(Yicai Global) June 11 -- Online finance marketplace Jiayin Group’s stock price [NASDAQ:JFIN] surged more than 10 times during trading yesterday as a number of Nasdaq-listed Chinese companies saw their stock price somersault as the tech-heavy New York bourse advanced to close at a record high.
Wins Finance Holdings [NASDAQ:WINS], a financial services company, was up more than two and a half times and gained more than seven-fold during the day. China Finance Online [NASDAQ:JRJC] closed up 51.5 percent after seeing its price double in the day. Shenzhen-based real estate firm Fangdd Network Group [NASDAQ:DUO] surged 13 times on June 9. It rose 30 percent yesterday before plummeting 66 percent to close at USD15.82.
These major price fluctuations could be down to the fact that some of these companies do not have a large number of stocks in circulation. So big volume buying and selling can cause significant changes in their stock price, according to market watchers.
Large US-traded Chinese stocks such as Alibaba Group Holding, Pinduoduo and Baidu held steady yesterday.
Last month, the US Senate passed a bill requiring businesses listed in the country to prove that they are not “owned or controlled by a foreign government” and to adhere to stricter audit requirements, a move that could squeeze out a number of Chinese firms.
There are around 248 Chinese companies worth USD1.6 trillion listed in the US, according to incomplete statistics.

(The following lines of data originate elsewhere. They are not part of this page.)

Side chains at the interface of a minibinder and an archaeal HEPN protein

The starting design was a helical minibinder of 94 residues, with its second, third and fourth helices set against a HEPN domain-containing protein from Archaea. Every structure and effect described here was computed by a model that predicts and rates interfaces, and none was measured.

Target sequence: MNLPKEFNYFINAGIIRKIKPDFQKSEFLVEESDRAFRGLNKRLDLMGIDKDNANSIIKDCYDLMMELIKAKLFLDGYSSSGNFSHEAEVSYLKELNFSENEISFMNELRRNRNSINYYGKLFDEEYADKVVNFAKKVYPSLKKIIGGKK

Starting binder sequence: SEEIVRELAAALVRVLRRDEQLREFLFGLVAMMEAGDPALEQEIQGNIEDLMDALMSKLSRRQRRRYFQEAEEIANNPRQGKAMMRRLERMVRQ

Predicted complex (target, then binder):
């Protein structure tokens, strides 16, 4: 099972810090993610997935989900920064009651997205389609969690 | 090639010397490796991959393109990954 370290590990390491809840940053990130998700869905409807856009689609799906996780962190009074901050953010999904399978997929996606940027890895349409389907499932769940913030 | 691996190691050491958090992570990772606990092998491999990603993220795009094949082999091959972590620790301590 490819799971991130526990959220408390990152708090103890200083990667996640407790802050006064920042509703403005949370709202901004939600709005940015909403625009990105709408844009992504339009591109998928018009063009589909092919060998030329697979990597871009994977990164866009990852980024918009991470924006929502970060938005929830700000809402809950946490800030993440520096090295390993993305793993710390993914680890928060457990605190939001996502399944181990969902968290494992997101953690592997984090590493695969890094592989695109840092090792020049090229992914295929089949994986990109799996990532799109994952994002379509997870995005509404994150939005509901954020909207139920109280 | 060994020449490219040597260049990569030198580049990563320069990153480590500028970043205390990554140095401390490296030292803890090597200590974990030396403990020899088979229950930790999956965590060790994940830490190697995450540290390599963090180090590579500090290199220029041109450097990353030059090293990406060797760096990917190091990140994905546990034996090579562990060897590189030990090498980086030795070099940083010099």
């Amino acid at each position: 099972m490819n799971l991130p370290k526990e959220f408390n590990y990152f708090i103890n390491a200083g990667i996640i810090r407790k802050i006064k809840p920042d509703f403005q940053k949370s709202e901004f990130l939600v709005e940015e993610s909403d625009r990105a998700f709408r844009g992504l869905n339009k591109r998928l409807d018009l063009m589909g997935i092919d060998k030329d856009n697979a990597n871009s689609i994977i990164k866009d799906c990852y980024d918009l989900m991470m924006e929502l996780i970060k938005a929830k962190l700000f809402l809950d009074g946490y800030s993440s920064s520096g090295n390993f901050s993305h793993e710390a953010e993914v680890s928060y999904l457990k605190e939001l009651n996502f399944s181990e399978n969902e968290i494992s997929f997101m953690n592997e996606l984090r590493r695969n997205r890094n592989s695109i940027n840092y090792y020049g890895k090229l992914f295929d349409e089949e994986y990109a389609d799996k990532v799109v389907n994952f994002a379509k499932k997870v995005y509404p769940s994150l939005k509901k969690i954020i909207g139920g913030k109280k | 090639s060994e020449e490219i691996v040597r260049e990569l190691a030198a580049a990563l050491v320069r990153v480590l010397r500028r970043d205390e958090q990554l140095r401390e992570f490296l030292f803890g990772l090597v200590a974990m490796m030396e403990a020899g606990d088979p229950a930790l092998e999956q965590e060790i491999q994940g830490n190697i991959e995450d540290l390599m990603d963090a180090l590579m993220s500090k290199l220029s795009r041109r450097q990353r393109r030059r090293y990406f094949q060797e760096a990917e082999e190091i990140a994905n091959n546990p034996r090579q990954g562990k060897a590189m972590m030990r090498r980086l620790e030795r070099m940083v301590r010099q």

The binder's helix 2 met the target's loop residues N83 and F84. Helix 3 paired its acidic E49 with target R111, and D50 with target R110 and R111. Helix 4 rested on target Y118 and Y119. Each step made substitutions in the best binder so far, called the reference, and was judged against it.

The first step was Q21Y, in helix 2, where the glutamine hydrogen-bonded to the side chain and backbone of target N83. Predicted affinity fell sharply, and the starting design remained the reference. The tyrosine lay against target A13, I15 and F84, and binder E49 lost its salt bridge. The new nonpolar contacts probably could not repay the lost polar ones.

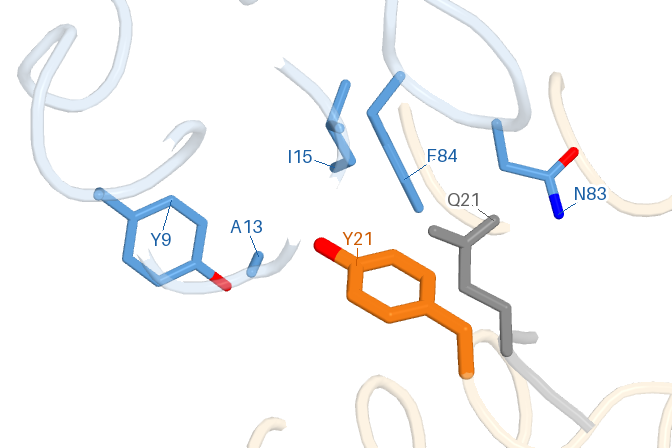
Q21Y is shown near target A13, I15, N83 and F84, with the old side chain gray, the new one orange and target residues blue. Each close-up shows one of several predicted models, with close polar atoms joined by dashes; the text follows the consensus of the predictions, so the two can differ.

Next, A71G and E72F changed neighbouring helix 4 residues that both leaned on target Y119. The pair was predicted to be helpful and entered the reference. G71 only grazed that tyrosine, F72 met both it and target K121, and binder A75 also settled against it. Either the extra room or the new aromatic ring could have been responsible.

But the Senate’s move appears to have done little to dampen investor sentiment. Its bill could not only “backfire” on American investors, but could also hurt Wall Street, in which case investment institutions are likely to lobby against the legislation, Jesse Fried, professor at the Harvard Law School, told CNBC on June 9.
Expectations that overseas-listed Chinese firms, known colloquially as concept stocks, will mount secondary listings in Hong Kong or the mainland are also increasing, market participants said. Tech titan NetEase listed in Hong Kong today and was 360-times oversubscribed. E-commerce giant JD.Com is preparing to follow suit this month.
Some 42 US-listed Chinese companies would be eligible for a secondary offering in Hong Kong, UBS analyst Zhu Xiaowei told Yicai Global. These firms are worth 46 percent of the combined market cap of all concept stocks, he added. The Hong Kong stock market has enough liquidity to accept these major listings.